Книга семи печатей
(Фантастика Серебряного века. Том VI) - Ярославец Василий - Страница 1
- 1/57
- Следующая
КНИГА СЕМИ ПЕЧАТЕЙ
Фантастика Серебряного века
Том VI
П. Зайкин
ПРОКЛЯТЫЙ ЗАМОК
(Быль)
Из рассказов приятеля
Была ночь.
Осенний ветер свободно гулял по полю, шуршал в бурьянах, уцелевших на межах, захватывал мелкую землю с рылья[1] и сек ею лица путников, замешкавшихся в безлюдной, неуютной степи.

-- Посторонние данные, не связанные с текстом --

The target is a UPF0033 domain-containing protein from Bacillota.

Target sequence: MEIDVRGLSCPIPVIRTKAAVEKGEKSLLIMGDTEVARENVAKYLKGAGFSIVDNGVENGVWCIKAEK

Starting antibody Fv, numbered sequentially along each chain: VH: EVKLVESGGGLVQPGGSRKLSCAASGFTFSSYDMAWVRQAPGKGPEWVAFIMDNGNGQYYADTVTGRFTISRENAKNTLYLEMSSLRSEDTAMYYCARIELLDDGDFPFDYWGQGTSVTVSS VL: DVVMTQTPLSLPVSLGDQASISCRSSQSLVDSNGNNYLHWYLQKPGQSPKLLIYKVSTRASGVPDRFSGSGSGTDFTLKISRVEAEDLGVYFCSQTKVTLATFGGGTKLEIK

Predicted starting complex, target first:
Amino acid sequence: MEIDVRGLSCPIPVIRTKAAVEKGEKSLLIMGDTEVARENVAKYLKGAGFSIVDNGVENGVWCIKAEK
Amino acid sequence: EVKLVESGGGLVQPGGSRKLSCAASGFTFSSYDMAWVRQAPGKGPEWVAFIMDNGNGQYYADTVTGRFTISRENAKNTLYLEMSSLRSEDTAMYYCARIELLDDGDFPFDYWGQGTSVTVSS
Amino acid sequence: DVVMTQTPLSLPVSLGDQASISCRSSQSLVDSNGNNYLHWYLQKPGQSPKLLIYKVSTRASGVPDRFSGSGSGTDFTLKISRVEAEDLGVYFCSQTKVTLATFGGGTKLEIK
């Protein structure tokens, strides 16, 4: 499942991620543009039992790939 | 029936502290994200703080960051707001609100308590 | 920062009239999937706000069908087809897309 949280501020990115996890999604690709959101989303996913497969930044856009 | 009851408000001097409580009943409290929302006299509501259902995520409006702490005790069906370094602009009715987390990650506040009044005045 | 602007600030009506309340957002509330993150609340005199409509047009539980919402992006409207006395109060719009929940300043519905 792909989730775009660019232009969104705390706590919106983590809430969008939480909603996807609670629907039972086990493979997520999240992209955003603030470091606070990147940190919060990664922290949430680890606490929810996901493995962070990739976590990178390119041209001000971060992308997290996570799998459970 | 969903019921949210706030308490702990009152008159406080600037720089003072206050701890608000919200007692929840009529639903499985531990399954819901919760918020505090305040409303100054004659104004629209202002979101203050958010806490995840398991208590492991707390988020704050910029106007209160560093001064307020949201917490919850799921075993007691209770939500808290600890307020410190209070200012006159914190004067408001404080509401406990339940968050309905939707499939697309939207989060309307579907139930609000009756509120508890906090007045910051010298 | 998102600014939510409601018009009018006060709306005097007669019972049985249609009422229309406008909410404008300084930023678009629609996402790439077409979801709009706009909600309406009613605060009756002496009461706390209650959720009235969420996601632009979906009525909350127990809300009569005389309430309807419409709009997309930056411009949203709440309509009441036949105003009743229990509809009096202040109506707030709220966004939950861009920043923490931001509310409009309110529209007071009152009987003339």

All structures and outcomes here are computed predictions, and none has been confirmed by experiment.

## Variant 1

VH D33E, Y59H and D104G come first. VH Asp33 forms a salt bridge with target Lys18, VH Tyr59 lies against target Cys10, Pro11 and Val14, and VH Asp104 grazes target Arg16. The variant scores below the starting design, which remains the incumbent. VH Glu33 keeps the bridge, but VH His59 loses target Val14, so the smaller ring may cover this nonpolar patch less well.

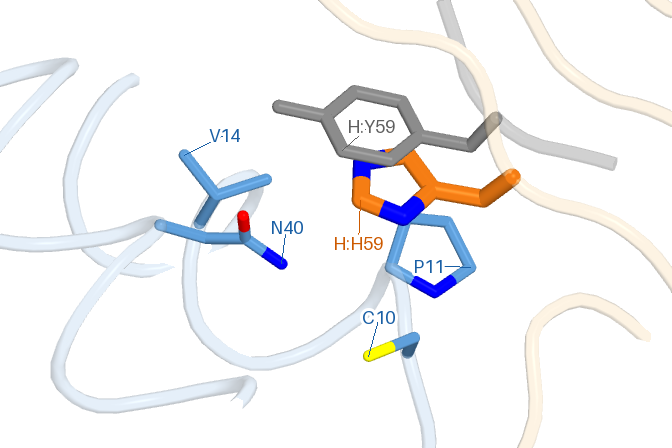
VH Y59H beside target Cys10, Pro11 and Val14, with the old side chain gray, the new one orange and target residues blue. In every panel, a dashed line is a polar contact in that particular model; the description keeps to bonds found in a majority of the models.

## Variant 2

Я ехал на перекладной. Изморенные лошади с трудом тащили почтовую тележку, немилосердно прыгавшую по колоти[2]. Ямщик дергал их, бил кнутом, кричал, но это помогало слабо. Лошади брались дужней, но через минуту снова едва тащились и останавливались, как вкопанные, тяжело дыша. В темноте можно было разглядеть, как ветер трепал их белые гривы и хвосты и относил в сторону вожжи, точно желая вырвать их из рук ямщика.
Порой откуда-то из окружающей нас непроглядной тьмы срывался резкий, жесткий снежок и колол лицо словно булавками.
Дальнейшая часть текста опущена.